Un ancien diplomate a détaillé samedi une faille flagrante dans la récente menace du président Donald Trump contre l'Allemagne, notant que le sort des troupes dans ce pays européen repose uniquement entre les mains d'une seule personne — et elle ne s'appelle pas Trump.
Le secrétaire à la Défense Pete Hegseth a ordonné vendredi le retrait de 5 000 soldats d'Allemagne, « à réaliser dans les six à douze prochains mois », selon le rapport de Phil Stewart de Reuters.
Cette décision intervient dans un contexte de tensions accrues entre les États-Unis et l'Allemagne, après que le chancelier allemand Friedrich Merz a suggéré que les États-Unis étaient « humiliés » par la guerre en Iran.

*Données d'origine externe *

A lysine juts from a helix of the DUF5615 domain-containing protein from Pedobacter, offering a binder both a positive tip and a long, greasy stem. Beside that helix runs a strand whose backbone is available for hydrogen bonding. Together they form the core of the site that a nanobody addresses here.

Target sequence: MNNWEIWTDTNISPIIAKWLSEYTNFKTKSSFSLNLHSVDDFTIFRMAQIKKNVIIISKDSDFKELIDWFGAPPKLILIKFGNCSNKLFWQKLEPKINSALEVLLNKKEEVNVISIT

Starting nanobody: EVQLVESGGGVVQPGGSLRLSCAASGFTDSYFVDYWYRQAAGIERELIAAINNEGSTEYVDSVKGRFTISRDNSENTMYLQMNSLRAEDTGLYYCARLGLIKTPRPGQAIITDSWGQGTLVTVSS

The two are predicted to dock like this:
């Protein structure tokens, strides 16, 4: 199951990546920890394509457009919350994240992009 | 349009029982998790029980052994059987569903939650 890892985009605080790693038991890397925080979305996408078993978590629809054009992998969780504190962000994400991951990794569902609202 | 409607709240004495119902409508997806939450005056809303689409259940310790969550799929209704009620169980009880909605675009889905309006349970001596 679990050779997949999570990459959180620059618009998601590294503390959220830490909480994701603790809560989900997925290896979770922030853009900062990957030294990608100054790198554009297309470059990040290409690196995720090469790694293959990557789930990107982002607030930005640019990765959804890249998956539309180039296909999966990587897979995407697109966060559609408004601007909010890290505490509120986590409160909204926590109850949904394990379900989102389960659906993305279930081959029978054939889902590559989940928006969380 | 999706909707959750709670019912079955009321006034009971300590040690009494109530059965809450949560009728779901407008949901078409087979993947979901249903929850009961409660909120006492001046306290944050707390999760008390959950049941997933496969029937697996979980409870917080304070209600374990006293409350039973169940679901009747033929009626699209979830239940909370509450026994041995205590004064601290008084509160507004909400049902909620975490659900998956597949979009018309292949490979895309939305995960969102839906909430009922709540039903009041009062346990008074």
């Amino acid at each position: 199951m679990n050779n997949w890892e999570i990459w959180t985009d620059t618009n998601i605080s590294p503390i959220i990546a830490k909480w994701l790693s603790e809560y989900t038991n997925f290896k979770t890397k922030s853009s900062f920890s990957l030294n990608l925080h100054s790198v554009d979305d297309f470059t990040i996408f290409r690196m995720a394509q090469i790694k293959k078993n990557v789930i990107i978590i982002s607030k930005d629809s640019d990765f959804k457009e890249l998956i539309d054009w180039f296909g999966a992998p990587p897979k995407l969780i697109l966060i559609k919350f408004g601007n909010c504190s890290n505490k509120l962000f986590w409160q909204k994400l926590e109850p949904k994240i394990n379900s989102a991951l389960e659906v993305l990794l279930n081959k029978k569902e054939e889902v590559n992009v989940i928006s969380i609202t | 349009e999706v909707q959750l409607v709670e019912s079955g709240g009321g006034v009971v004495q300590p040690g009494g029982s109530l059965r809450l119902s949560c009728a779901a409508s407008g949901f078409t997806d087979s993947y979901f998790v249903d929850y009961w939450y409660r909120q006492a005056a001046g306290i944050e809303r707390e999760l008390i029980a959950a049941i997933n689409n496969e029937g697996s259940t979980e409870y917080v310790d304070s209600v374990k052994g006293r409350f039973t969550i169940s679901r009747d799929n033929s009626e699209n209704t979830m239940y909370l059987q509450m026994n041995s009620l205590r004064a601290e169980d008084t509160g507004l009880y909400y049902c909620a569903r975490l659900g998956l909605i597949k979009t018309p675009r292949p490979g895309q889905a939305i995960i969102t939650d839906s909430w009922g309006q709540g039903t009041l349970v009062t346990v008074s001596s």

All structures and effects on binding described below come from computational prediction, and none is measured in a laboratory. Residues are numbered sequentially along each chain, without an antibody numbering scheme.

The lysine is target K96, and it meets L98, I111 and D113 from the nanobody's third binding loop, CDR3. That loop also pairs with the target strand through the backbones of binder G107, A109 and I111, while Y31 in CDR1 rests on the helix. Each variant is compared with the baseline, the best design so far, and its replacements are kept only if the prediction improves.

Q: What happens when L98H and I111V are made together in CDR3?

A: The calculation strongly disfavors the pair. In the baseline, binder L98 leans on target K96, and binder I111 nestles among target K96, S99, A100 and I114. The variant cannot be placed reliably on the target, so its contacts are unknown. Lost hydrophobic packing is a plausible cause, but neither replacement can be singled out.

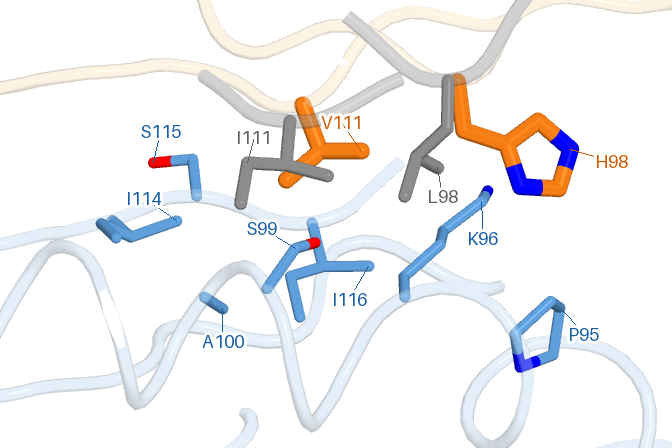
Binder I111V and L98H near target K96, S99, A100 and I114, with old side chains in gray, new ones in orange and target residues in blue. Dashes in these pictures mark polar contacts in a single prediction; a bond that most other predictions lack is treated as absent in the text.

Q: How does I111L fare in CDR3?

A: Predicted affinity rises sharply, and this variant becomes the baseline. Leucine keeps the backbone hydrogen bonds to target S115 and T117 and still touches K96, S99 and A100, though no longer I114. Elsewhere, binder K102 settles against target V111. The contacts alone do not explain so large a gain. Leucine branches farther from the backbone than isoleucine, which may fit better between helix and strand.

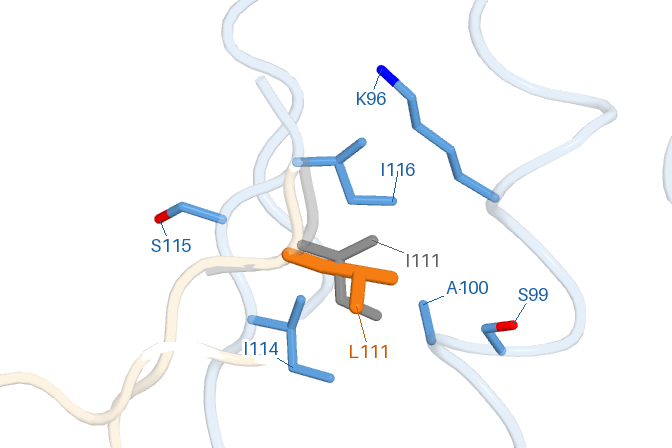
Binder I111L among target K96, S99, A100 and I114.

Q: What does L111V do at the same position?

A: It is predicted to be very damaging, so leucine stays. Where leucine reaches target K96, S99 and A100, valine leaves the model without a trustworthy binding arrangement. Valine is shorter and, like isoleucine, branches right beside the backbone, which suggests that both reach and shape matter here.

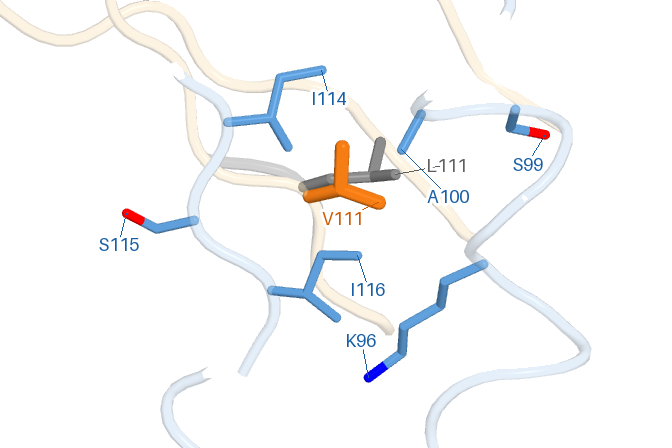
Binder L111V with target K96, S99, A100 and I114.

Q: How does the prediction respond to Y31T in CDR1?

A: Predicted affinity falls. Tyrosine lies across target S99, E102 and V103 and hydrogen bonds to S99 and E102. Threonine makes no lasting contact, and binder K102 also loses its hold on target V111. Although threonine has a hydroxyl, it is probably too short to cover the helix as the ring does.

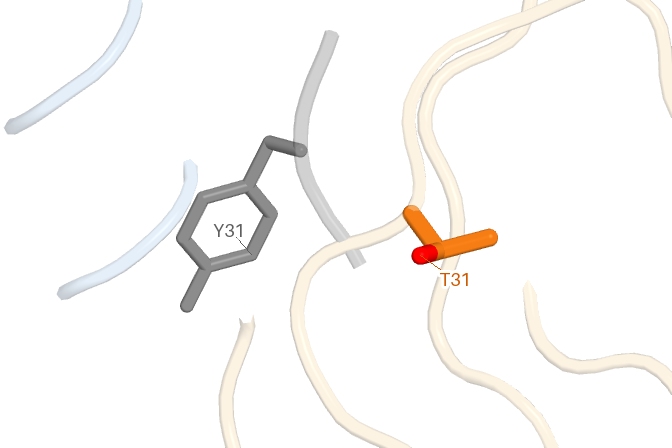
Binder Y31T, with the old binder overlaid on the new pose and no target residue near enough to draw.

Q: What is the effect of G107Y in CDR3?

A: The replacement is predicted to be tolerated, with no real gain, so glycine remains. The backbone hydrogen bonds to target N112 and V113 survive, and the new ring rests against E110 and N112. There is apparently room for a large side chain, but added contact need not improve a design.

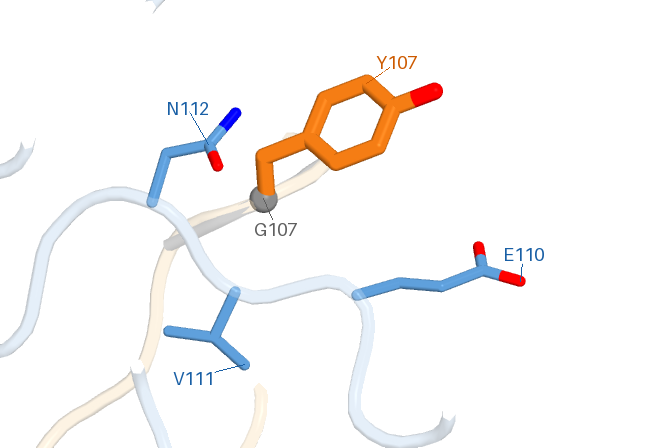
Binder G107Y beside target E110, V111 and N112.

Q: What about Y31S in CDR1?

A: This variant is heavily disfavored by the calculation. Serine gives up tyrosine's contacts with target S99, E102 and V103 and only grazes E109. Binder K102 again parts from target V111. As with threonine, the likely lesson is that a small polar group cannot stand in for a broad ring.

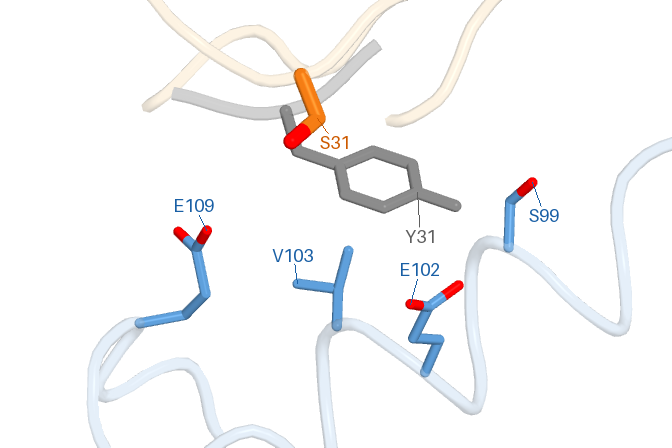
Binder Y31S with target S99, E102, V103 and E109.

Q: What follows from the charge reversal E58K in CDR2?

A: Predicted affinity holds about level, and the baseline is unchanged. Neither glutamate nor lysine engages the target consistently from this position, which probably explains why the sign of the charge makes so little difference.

En réponse à l'annonce de Hegseth, le ministre allemand de la Défense Boris Pistorius a qualifié le retrait des troupes américaines d'Europe de « prévisible ».
Mais Tom Malinowski, ancien membre de la Chambre des représentants qui a été secrétaire d'État adjoint sous l'ancien président Barack Obama, a remis en question le caractère inévitable d'un tel retrait, soulignant que le texte de la loi sur la défense nationale entrave les efforts de l'administration Trump pour retirer des troupes d'Europe.

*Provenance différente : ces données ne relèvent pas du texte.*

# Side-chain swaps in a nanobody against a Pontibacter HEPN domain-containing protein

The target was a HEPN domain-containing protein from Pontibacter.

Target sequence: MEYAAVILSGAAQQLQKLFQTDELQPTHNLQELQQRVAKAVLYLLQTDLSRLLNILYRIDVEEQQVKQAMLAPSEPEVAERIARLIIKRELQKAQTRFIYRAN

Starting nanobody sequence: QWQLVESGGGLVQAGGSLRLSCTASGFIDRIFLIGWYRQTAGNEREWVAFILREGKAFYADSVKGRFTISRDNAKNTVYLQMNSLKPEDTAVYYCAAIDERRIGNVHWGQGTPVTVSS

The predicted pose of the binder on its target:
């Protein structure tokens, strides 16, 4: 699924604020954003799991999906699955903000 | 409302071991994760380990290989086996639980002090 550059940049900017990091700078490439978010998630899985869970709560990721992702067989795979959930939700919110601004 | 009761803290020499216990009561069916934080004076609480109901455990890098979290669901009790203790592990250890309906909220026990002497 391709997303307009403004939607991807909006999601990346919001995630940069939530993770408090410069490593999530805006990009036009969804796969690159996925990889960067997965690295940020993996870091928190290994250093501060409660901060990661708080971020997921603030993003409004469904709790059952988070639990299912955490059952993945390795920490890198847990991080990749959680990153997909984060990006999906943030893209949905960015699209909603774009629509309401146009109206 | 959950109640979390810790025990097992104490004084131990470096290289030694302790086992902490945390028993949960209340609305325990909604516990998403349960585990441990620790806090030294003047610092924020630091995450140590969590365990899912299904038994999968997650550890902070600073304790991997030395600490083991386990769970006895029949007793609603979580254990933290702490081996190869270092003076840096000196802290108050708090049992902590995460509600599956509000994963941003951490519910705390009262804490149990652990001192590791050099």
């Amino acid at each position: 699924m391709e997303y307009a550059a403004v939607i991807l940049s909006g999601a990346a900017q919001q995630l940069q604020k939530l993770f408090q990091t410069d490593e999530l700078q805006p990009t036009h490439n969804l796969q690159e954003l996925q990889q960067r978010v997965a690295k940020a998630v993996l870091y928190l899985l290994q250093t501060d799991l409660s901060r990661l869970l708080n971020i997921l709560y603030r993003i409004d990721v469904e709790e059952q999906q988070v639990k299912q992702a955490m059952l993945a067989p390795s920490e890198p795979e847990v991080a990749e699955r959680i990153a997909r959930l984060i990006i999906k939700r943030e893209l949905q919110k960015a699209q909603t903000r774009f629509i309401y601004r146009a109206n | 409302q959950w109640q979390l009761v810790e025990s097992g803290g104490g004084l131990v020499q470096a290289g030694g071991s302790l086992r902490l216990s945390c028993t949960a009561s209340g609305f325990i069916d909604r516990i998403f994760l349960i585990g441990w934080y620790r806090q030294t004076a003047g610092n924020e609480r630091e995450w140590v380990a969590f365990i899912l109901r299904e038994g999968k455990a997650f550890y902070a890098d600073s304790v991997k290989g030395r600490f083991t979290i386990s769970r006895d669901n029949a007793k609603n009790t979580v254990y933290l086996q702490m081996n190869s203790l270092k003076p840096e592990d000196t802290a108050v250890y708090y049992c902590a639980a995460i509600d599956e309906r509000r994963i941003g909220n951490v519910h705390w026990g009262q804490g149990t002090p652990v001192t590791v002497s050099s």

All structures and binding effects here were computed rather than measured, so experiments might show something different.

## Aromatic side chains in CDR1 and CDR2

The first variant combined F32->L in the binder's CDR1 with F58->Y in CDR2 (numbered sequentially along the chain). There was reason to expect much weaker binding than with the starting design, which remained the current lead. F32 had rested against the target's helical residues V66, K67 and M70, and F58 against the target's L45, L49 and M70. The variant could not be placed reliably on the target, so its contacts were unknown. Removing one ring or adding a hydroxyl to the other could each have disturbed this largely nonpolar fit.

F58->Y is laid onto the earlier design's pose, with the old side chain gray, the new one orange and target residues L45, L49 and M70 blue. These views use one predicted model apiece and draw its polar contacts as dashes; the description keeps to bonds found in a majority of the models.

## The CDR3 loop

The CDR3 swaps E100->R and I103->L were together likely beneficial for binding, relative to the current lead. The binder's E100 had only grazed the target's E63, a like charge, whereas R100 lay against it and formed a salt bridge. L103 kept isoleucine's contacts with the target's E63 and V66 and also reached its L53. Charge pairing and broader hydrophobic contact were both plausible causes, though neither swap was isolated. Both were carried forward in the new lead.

« En vertu de la loi sur la défense nationale la plus récente, Trump ne peut pas retirer des troupes d'Europe à moins que le commandant de nos forces sur place ne certifie indépendamment au Congrès que cela ne nuira pas à la dissuasion contre la Russie ni aux opérations américaines au Moyen-Orient, et que les alliés ont été consultés », a écrit Malinowski samedi sur X.

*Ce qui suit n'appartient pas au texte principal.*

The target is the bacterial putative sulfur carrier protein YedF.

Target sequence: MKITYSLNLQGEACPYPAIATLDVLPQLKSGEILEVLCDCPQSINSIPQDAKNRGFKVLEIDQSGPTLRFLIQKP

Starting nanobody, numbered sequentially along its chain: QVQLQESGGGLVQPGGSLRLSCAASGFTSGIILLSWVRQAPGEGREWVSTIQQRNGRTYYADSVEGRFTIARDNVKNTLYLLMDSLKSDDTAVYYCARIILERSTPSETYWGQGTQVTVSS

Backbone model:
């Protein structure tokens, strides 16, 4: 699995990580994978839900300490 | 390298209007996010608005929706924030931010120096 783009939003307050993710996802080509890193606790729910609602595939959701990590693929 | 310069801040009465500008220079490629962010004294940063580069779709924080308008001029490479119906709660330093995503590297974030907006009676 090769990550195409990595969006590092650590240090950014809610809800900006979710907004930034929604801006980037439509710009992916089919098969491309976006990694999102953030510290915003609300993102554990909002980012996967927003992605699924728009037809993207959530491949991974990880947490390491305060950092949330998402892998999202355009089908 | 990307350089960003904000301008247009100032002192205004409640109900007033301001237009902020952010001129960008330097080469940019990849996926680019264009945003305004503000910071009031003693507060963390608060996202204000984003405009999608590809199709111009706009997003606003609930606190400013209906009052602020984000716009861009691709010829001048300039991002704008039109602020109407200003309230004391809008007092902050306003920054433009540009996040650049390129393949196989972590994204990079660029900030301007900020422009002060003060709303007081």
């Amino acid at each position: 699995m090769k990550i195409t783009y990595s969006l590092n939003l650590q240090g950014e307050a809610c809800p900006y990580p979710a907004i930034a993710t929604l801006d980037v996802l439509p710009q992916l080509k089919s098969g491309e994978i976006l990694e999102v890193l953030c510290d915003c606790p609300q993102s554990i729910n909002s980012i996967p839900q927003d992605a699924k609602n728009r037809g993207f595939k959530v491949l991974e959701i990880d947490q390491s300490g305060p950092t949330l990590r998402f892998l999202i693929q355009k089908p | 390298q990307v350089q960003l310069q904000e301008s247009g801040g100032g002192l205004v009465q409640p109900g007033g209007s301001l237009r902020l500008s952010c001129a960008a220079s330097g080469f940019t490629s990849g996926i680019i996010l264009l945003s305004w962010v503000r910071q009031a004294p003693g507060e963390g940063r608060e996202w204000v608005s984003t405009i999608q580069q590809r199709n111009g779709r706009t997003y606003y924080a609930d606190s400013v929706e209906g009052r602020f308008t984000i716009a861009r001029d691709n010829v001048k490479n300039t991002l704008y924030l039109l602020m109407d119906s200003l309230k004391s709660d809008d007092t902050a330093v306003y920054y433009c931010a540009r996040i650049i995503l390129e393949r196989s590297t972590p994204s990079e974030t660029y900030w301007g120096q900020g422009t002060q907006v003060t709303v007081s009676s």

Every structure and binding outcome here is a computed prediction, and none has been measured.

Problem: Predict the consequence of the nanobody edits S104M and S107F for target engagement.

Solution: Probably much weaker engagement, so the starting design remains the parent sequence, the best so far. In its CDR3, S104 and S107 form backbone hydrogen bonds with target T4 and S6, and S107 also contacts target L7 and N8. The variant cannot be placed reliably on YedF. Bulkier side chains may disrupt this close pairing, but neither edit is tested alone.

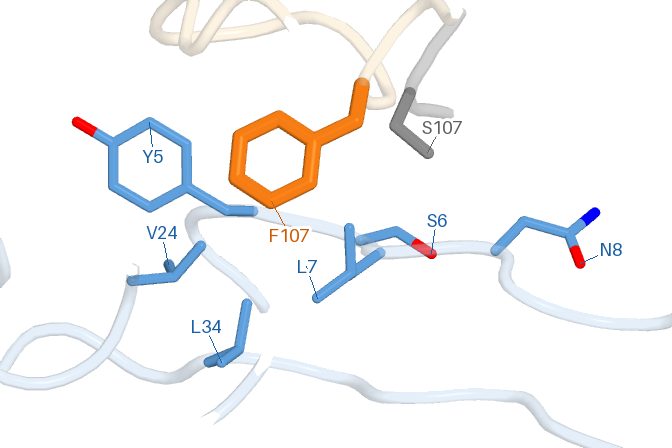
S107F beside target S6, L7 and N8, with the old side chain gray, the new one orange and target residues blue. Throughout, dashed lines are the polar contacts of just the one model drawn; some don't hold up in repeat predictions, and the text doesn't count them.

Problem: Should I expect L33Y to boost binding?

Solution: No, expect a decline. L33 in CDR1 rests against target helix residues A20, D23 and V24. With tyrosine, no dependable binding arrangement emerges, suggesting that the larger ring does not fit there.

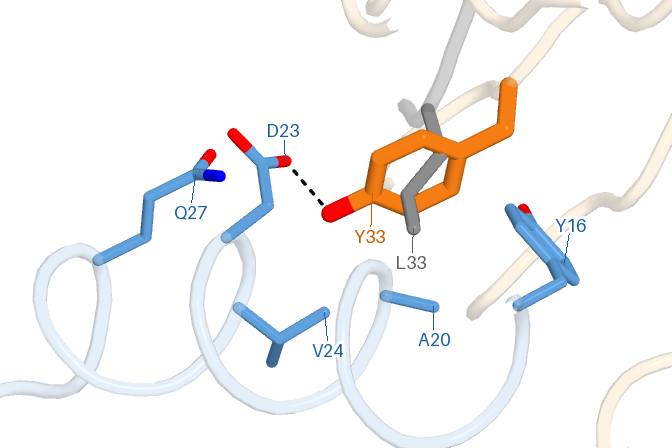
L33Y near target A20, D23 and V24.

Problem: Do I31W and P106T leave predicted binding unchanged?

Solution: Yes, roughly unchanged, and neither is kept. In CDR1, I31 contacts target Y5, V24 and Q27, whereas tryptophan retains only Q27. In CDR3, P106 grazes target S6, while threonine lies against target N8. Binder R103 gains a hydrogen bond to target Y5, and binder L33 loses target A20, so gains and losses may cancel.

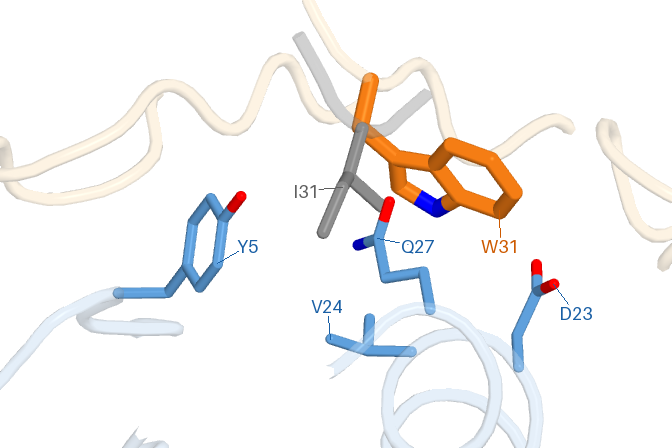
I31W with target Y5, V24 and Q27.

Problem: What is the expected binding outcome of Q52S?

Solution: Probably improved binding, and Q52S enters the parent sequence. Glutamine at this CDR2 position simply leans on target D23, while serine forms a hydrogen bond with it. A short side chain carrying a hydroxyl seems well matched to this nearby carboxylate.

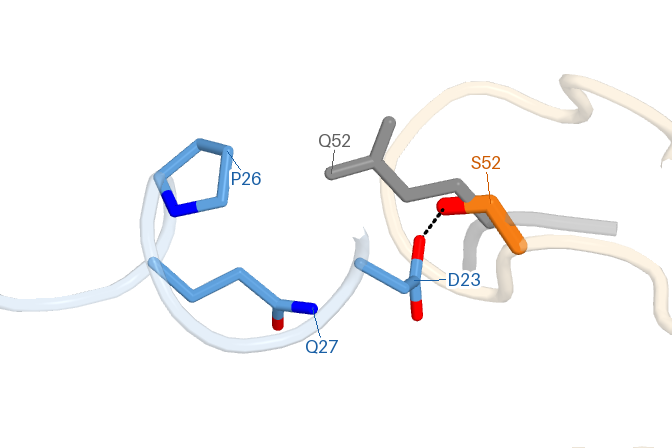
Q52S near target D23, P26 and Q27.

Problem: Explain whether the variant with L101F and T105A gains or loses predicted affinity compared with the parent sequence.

Malinowski a noté que le général Alexus Grynkewich, commandant du Commandement européen des États-Unis (EUCOM), « sera évidemment soumis à des pressions de la part de Hegseth pour le soutenir ».
« Mais les officiers généraux ont également une obligation légale unique de répondre honnêtement aux questions du Congrès », a écrit Malinowski. « Ce sera donc intéressant si le Congrès exerce son contrôle. »
Comme l'a noté Malinowski, aucune gesticulation de Trump ne peut contourner le texte de la loi.
« Curieusement, la loi ne mentionne pas le fait que le président se sente blessé comme facteur justifiant d'éventuels retraits de troupes », a-t-il plaisanté.